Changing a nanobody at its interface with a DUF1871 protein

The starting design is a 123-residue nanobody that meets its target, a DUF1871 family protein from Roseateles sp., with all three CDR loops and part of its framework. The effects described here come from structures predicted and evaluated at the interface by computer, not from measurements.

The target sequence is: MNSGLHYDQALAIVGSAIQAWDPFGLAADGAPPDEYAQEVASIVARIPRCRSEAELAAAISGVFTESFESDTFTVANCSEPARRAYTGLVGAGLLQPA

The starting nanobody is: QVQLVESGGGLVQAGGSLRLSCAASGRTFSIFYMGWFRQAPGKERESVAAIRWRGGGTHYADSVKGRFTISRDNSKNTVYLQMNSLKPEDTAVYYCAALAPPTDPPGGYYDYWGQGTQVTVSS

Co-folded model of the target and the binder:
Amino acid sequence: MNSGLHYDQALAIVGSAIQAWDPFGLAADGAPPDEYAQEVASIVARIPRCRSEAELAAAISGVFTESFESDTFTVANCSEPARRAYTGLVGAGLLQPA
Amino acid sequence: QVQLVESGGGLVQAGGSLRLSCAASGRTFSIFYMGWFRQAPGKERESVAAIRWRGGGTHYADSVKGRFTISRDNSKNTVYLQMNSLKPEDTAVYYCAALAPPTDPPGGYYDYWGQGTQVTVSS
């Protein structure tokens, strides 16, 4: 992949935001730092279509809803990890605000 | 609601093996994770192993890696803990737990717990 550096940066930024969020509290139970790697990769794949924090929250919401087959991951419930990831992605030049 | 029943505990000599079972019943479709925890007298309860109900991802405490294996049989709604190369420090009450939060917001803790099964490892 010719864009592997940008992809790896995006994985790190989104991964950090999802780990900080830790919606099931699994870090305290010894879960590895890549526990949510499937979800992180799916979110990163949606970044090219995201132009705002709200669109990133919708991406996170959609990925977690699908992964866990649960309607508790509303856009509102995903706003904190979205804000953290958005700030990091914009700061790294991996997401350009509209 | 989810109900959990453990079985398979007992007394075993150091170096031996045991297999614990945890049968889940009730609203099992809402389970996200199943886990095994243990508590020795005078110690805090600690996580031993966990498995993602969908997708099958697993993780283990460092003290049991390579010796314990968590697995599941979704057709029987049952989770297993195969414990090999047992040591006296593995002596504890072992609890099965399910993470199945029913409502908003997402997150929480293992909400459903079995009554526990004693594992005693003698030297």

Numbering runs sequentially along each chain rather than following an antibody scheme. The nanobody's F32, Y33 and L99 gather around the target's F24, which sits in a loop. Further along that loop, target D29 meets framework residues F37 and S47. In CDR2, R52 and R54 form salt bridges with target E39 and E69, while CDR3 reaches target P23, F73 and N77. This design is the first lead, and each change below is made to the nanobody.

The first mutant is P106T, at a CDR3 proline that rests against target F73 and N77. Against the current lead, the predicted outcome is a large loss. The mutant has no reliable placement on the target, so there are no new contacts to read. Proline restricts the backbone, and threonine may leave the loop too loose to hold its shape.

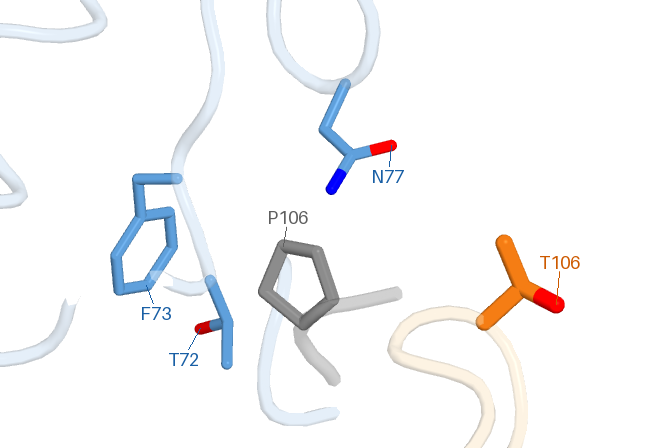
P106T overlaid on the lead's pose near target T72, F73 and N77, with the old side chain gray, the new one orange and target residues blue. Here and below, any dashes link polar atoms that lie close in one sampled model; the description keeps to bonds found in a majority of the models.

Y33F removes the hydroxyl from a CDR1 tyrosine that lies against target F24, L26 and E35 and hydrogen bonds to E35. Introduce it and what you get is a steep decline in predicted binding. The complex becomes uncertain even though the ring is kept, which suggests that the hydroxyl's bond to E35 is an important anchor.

TASK INSTRUCTIONS
Scan the data, and report each line that uses the word "design".

EXERCISE RESPONSE
The starting design is a 123-residue nanobody that meets its target, a DUF1871 family protein from Roseateles sp., with all three CDR loops and part of its framework. The effects described here come from structures predicted and evaluated at the interface by computer, not from measurements.
Numbering runs sequentially along each chain rather than following an antibody scheme. The nanobody's F32, Y33 and L99 gather around the target's F24, which sits in a loop. Further along that loop, target D29 meets framework residues F37 and S47. In CDR2, R52 and R54 form salt bridges with target E39 and E69, while CDR3 reaches target P23, F73 and N77. This design is the first lead, and each change below is made to the nanobody.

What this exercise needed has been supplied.